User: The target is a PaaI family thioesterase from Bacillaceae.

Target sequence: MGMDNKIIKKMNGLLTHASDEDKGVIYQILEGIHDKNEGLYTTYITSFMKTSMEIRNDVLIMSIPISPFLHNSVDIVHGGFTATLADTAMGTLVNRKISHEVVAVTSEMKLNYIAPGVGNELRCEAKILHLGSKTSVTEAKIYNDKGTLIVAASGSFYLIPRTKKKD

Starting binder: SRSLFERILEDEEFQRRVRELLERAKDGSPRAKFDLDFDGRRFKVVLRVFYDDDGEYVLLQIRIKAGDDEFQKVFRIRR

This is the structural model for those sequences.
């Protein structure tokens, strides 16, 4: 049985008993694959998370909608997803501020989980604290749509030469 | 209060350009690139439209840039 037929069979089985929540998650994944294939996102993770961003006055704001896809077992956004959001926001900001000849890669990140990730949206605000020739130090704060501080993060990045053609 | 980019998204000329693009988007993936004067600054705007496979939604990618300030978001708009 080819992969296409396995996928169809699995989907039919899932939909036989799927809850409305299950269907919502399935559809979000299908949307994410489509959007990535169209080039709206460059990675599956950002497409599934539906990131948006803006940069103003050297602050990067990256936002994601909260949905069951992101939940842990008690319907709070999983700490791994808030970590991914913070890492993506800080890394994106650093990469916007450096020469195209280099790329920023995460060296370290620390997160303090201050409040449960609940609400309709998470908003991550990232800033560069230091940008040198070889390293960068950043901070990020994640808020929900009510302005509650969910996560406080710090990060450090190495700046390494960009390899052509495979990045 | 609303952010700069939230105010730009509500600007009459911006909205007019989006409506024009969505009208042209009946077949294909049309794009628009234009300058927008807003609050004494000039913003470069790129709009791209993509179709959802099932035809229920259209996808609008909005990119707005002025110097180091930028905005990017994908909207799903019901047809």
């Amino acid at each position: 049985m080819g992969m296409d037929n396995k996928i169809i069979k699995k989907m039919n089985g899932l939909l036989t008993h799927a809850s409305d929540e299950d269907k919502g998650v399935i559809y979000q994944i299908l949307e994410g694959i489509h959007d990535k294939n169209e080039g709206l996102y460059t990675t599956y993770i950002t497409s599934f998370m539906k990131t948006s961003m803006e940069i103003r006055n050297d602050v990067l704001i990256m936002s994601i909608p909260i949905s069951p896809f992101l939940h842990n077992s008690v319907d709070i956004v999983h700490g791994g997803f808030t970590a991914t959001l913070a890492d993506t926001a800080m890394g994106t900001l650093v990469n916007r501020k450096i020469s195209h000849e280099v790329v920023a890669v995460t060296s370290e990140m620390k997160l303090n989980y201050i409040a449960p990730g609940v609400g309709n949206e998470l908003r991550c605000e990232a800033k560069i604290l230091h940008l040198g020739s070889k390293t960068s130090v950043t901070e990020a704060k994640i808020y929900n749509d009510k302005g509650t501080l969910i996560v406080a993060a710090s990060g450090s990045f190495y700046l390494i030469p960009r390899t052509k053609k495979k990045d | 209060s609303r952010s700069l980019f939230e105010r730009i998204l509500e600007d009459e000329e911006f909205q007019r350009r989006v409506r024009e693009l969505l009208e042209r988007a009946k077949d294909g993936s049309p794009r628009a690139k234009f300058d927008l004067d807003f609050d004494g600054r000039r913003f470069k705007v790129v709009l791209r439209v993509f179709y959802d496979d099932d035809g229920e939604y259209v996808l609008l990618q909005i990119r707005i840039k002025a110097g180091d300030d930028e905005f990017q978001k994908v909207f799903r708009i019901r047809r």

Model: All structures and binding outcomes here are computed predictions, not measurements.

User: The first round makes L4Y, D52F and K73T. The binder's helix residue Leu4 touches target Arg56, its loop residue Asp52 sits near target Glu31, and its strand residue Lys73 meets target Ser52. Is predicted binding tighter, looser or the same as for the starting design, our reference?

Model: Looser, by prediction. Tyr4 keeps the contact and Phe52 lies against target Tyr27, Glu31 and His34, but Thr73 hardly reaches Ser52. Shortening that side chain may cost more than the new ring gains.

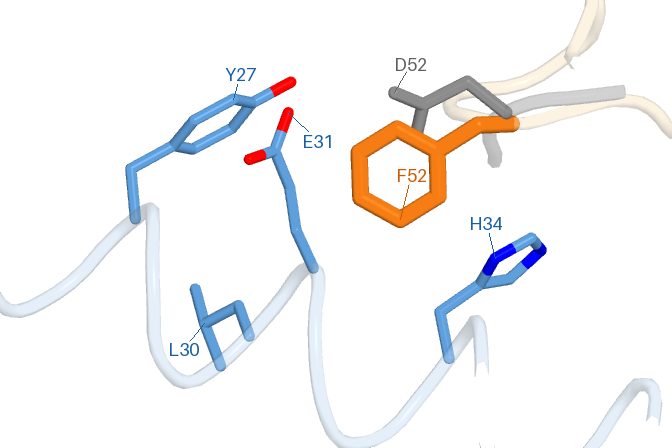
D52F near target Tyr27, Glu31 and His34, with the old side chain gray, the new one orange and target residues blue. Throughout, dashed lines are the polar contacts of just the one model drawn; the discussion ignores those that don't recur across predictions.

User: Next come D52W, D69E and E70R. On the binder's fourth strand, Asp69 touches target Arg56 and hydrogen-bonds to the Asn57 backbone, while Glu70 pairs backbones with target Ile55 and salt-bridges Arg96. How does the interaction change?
• • • • • • •
§ What the exercise asks
Find the lines above that hold "predictions", then copy each of them.

§ Task answer
Model: All structures and binding outcomes here are computed predictions, not measurements.
D52F near target Tyr27, Glu31 and His34, with the old side chain gray, the new one orange and target residues blue. Throughout, dashed lines are the polar contacts of just the one model drawn; the discussion ignores those that don't recur across predictions.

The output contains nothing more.